(Extracted data)
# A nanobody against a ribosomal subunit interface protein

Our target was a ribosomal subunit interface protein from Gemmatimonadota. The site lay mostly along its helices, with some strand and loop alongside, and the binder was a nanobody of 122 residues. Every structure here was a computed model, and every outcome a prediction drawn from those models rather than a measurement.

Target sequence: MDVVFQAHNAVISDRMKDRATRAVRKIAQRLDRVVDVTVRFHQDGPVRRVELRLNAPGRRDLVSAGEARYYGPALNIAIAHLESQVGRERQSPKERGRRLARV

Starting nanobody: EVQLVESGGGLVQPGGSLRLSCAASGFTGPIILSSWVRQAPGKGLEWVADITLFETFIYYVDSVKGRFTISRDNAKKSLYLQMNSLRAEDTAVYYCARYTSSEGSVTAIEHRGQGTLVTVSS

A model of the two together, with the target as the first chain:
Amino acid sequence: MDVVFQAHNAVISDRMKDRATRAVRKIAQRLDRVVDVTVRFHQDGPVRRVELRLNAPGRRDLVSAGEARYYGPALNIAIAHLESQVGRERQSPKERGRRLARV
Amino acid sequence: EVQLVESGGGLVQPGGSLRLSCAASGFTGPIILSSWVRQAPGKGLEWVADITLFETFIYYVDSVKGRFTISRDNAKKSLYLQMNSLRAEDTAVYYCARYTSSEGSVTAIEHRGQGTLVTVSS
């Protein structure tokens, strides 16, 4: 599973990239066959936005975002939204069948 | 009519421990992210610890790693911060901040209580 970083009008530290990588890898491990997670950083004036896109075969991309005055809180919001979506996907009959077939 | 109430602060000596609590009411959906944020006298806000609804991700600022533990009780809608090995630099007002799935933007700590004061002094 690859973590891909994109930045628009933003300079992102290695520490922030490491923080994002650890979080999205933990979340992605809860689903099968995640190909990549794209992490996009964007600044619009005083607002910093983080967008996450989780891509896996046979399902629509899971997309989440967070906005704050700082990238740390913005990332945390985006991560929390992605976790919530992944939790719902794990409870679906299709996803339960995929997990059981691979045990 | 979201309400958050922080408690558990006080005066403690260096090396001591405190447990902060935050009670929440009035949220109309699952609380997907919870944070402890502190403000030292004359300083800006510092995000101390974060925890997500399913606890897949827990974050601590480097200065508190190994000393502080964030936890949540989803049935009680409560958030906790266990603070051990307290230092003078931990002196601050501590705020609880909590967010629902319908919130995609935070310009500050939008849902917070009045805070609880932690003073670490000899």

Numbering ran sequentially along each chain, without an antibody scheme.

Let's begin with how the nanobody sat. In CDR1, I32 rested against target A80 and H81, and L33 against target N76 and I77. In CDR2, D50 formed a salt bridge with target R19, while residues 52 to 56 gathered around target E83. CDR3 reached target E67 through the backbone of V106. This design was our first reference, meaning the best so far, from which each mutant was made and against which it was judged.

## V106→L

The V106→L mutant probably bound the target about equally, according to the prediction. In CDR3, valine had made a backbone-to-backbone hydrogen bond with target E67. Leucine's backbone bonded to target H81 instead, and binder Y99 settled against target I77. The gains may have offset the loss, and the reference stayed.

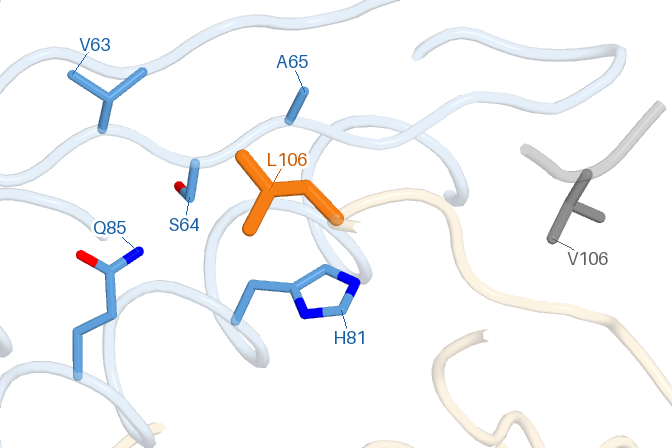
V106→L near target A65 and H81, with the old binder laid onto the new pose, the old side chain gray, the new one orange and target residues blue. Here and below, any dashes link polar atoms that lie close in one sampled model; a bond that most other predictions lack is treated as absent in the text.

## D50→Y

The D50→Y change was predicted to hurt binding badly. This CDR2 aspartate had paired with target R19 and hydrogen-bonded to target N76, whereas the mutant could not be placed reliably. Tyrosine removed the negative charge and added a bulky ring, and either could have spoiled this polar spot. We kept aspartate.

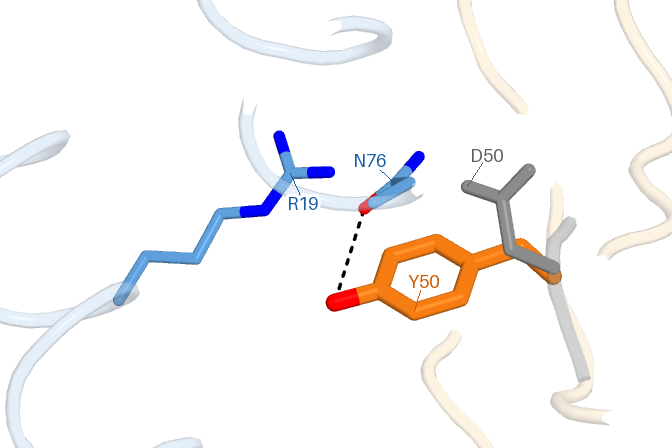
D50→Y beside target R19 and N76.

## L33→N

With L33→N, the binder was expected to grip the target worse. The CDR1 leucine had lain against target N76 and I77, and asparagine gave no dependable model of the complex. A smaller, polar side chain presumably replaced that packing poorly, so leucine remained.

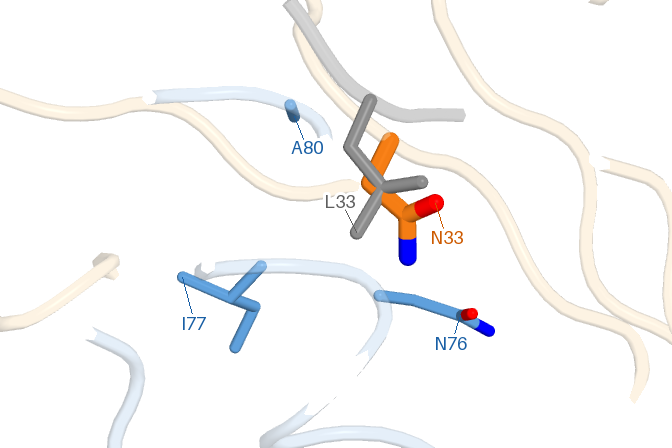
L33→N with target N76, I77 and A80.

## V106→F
(End Extracted data)
• What you are asked to do: Gather each line from the entries above that includes the word "MDVVFQAHNAVISDRMKDRATRAVRKIAQRLDRVVDVTVRFHQDGPVRRVELRLNAPGRRDLVSAGEARYYGPALNIAIAHLESQVGRERQSPKERGRRLARV".

• Expected answer:
Target sequence: MDVVFQAHNAVISDRMKDRATRAVRKIAQRLDRVVDVTVRFHQDGPVRRVELRLNAPGRRDLVSAGEARYYGPALNIAIAHLESQVGRERQSPKERGRRLARV
Amino acid sequence: MDVVFQAHNAVISDRMKDRATRAVRKIAQRLDRVVDVTVRFHQDGPVRRVELRLNAPGRRDLVSAGEARYYGPALNIAIAHLESQVGRERQSPKERGRRLARV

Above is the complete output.